When VMware presented its products at the last TFD 19, I was attracted by one in particular, Code Stream, following remotely the event. Coding resides out of my comfort zone, so, ok, let’s have a look at it.
Code Stream is one of the services inside the cloud automation portal. The new version, 3.0, is not just focused on application delivery, instead on infrastructure delivery, an API backed planning platform. Using Pipelines.
Cody De Arkland started with a little story: when he was an admin he updated monthly templates with security patches, and it was a pretty rough process – no matter how hard he tried to automate this process, he still had to deploy the image, boot it up, verify it, validate it – a long tedious process. Solution was structuring a pipeline that did it for him. Actually, the point was to create a pipeline for administrators, since developers were already used to them for lots of application tests and notification of results.
The approach of pipelines to be adopted by vAdmins are the so-called “infrastructure pipelines”, a sequential execution engine: it’s a way of executing jobs step by step.

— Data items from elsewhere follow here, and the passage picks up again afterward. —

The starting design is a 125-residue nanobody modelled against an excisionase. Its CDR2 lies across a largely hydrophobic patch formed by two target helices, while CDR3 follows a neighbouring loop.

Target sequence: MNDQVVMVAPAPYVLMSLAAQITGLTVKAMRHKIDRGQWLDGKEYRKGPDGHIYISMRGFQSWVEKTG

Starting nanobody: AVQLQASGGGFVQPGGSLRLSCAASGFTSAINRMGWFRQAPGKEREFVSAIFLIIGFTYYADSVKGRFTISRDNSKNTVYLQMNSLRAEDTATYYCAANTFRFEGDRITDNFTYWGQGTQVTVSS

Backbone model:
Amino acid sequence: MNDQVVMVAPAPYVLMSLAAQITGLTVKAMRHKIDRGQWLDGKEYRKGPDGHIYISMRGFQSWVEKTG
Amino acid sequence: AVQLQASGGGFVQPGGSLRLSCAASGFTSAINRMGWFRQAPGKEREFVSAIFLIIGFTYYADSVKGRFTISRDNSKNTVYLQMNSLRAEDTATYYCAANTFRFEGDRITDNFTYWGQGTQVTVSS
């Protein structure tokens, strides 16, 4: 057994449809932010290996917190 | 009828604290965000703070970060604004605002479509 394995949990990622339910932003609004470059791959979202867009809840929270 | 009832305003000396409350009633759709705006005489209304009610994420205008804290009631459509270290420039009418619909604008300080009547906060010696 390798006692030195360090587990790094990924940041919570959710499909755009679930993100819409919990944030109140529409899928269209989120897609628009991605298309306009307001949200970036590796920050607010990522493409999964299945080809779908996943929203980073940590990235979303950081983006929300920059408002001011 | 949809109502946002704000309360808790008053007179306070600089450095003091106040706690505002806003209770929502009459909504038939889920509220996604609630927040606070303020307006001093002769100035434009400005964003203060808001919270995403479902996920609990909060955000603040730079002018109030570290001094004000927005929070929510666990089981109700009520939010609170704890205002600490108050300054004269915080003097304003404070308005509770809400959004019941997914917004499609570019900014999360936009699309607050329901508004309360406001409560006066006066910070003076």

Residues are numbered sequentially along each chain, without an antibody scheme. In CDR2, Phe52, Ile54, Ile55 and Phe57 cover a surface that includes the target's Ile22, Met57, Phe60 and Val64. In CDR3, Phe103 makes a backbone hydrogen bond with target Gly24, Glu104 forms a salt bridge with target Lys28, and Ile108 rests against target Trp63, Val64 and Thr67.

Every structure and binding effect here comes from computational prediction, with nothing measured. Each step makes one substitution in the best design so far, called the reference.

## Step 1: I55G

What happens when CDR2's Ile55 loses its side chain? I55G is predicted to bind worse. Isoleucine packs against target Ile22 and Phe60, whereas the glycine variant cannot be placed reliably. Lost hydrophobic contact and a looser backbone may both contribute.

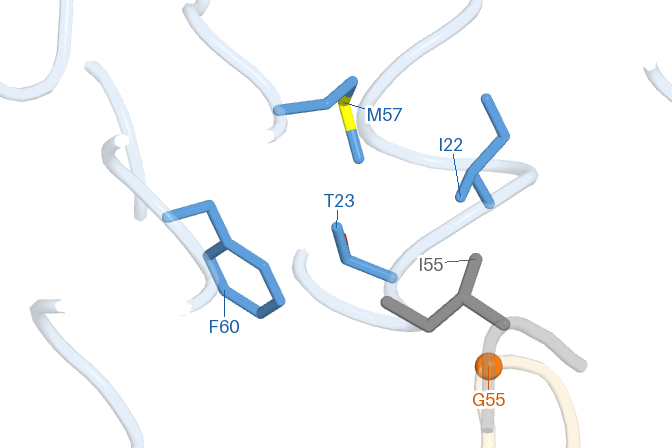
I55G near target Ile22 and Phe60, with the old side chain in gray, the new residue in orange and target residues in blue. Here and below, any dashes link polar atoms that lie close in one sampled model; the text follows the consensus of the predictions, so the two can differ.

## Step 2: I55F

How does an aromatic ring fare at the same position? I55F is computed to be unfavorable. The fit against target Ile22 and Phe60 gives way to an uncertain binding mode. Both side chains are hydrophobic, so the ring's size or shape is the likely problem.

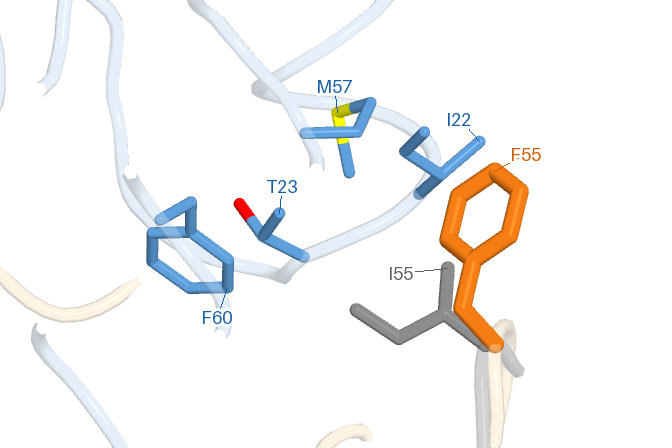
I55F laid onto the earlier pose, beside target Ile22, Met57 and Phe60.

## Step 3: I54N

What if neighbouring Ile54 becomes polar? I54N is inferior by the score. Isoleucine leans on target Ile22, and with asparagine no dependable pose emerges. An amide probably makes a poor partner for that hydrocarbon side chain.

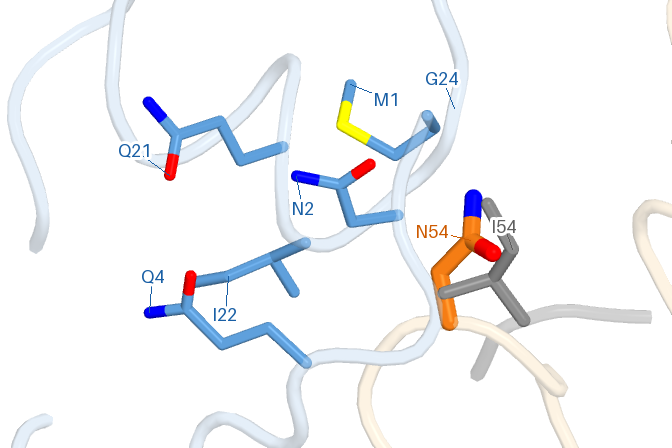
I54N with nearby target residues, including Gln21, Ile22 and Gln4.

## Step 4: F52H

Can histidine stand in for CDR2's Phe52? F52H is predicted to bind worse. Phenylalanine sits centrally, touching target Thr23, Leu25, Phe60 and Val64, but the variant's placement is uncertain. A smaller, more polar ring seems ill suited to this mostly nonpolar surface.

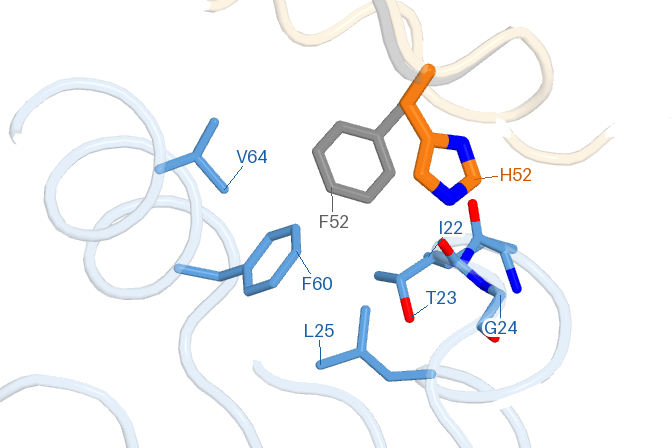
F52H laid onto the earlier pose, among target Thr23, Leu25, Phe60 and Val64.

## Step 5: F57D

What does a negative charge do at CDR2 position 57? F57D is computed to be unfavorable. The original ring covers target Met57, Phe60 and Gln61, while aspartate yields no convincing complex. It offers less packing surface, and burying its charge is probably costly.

During the session Cody showed the pipeline “vSphere Template Builder”. It deployed a blueprint in cloud assembly that spinned up, pulled down Packer from Hashicorp, built an Ubuntu image using Git based on the template, ran that builder, deployed it inside the environment, converted it to a template, updated CAS via API, then deployed it and tested the new image if everything was as expected. Impressive! This is a great example of infrastructure pipeline driving the steps when building systems and testing them.
Cody moved to another pipeline, more cloud native, that runs against a kubernetes cluster. Here he presented the concept of endpoints made of several tasks – this makes possible to nest several pipelines inside a master pipeline, or establish remote calls, or make a DNS reservation through a REST call, and so on, creativity is the only limit. In the screenshot below an example of the bash code part of a task inside an endpoint. We can get notified by slack, a.e., about result of the single operation or the whole pipeline (or both).

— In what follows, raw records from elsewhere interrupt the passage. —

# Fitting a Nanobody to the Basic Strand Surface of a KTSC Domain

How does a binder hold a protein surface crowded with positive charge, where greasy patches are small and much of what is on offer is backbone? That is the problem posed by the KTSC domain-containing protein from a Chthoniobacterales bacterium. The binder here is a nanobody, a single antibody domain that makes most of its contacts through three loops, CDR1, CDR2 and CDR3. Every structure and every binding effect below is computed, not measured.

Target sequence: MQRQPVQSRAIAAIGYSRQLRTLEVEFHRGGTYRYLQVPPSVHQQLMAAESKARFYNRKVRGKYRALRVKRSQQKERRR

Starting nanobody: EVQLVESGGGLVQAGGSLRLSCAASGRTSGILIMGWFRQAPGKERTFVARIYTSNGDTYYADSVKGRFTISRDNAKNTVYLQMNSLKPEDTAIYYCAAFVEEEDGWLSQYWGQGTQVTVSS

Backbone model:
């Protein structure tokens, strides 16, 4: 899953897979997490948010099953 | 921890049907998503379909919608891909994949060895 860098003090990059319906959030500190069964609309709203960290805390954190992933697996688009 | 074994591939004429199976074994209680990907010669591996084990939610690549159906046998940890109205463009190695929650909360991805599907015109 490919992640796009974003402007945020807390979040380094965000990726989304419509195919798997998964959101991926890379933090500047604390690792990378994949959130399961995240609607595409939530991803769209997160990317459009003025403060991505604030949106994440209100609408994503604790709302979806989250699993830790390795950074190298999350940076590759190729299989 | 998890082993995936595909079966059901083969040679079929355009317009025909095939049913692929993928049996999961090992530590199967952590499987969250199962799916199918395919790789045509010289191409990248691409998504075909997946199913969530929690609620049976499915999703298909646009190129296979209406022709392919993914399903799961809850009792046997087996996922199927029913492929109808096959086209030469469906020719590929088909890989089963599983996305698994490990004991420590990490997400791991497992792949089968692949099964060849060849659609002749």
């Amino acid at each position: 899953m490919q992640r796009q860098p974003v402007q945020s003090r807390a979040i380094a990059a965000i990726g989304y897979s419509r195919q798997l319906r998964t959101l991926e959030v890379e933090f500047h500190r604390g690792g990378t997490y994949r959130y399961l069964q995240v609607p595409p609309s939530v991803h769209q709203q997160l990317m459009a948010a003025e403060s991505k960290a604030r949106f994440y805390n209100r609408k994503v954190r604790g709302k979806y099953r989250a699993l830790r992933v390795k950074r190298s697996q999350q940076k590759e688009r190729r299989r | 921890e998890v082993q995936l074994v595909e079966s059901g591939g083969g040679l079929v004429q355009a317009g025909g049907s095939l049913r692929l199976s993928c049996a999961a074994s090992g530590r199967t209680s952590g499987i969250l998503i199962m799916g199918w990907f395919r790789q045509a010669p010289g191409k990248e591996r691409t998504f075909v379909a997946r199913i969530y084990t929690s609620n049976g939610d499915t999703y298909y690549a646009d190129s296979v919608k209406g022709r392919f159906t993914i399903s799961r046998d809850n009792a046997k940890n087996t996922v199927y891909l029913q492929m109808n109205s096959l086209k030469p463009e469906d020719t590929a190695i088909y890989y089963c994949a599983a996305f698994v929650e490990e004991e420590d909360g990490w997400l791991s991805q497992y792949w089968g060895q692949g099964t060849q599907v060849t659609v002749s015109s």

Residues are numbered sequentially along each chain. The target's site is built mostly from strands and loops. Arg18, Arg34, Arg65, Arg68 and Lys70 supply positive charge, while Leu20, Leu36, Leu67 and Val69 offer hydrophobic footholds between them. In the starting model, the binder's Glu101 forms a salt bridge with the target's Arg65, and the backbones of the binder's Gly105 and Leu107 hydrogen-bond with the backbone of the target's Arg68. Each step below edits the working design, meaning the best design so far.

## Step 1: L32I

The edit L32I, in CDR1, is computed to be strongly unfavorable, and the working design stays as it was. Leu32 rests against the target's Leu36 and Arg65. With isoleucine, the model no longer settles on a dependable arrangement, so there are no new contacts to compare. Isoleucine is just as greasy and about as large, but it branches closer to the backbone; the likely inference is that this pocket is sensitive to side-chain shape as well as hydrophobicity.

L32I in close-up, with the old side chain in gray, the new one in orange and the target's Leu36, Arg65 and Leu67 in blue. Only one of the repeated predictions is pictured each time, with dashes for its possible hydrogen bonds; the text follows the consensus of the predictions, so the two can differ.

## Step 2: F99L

At this point Cody was aware that people wanted to interact with outer world, so decided to build from scratch a hook, from creating an endpoint, configuring a trigger based on a webhook for Git specifying the Pipeline to work against and, at last, “create”. This action binds the that Git repo to the pipeline above.
Code Stream main page also shows pipelines stats and metrics in the dashboard, default or custom. The same dashboard is useful also from the infrastructure point of view, not only application: we just have to monitor this dashboard.
Rollback functionality is a great feature: should the pipeline not work as expected, or break during execution, leaving garbage, rollback will clean the whole namespace, allowing a new execution from scratch.
Examples shown are interesting, and never enough. But the main concept is the very same: automation via pipelines, and pipelines created at a high level as a chain of smaller operations to reach the goal. Yes, the real secret is to reduce a big, complex, important function in simple little chunks to execute: it makes the whole pipeline much more elastic and agile, and simple to troubleshoot and to improve.
I think I should wander more out of my comfort zone, especially walking on the grass of code, and especially with such tools around the scene.